***** RECORDS PROVIDED

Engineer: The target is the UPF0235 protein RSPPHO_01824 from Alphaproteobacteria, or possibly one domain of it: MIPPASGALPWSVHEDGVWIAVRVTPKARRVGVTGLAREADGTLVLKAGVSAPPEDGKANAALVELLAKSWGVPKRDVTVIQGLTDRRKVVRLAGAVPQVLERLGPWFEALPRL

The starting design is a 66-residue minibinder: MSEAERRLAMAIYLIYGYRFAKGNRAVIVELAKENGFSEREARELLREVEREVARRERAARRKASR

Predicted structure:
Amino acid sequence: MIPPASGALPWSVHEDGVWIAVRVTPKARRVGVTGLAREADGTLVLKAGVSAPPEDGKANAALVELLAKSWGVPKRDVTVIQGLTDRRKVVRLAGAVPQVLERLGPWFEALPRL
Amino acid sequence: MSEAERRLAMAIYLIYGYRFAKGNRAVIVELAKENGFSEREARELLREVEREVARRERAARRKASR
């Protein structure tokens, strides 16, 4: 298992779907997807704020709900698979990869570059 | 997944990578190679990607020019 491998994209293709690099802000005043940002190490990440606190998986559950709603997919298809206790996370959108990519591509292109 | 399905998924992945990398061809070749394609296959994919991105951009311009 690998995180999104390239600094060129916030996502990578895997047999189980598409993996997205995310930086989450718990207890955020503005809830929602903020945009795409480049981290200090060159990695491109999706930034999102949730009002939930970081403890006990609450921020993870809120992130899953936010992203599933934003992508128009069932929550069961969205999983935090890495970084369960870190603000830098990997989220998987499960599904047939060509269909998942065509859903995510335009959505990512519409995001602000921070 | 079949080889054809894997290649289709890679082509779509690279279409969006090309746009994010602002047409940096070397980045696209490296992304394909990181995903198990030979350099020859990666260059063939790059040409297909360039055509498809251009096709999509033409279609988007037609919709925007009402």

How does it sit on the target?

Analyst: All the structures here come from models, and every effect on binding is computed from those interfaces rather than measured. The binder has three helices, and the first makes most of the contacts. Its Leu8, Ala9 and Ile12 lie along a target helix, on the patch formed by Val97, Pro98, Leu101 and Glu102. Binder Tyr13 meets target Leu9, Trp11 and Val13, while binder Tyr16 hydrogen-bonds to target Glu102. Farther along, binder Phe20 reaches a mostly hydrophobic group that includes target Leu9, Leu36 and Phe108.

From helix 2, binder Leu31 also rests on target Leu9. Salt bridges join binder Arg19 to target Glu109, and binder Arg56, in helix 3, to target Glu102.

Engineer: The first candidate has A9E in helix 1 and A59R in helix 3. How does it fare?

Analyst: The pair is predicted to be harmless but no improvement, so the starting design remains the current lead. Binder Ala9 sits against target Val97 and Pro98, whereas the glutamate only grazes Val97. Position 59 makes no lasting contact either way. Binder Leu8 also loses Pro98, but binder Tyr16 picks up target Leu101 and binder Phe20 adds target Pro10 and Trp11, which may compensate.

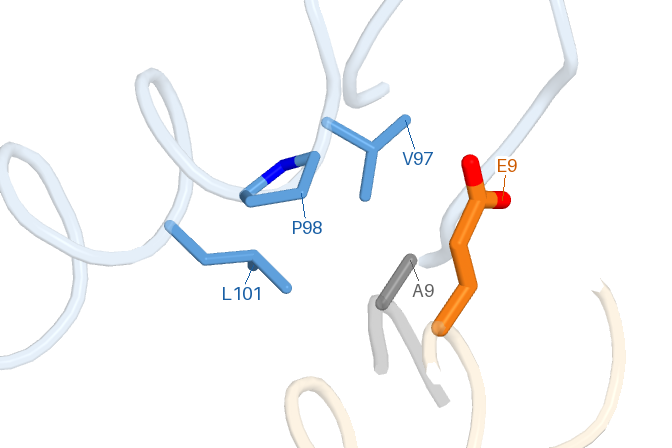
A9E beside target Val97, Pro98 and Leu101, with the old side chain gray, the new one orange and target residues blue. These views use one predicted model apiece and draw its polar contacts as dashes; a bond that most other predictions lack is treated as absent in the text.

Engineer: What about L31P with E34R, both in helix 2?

**********

THE PROBLEM:
Write down exactly the span of lines above from the one containing "How does it sit on the target?" to the one containing "Analyst: The pair", both ends included.

TASK OUTPUT:
How does it sit on the target?

Analyst: All the structures here come from models, and every effect on binding is computed from those interfaces rather than measured. The binder has three helices, and the first makes most of the contacts. Its Leu8, Ala9 and Ile12 lie along a target helix, on the patch formed by Val97, Pro98, Leu101 and Glu102. Binder Tyr13 meets target Leu9, Trp11 and Val13, while binder Tyr16 hydrogen-bonds to target Glu102. Farther along, binder Phe20 reaches a mostly hydrophobic group that includes target Leu9, Leu36 and Phe108.

From helix 2, binder Leu31 also rests on target Leu9. Salt bridges join binder Arg19 to target Glu109, and binder Arg56, in helix 3, to target Glu102.

Engineer: The first candidate has A9E in helix 1 and A59R in helix 3. How does it fare?

Analyst: The pair is predicted to be harmless but no improvement, so the starting design remains the current lead. Binder Ala9 sits against target Val97 and Pro98, whereas the glutamate only grazes Val97. Position 59 makes no lasting contact either way. Binder Leu8 also loses Pro98, but binder Tyr16 picks up target Leu101 and binder Phe20 adds target Pro10 and Trp11, which may compensate.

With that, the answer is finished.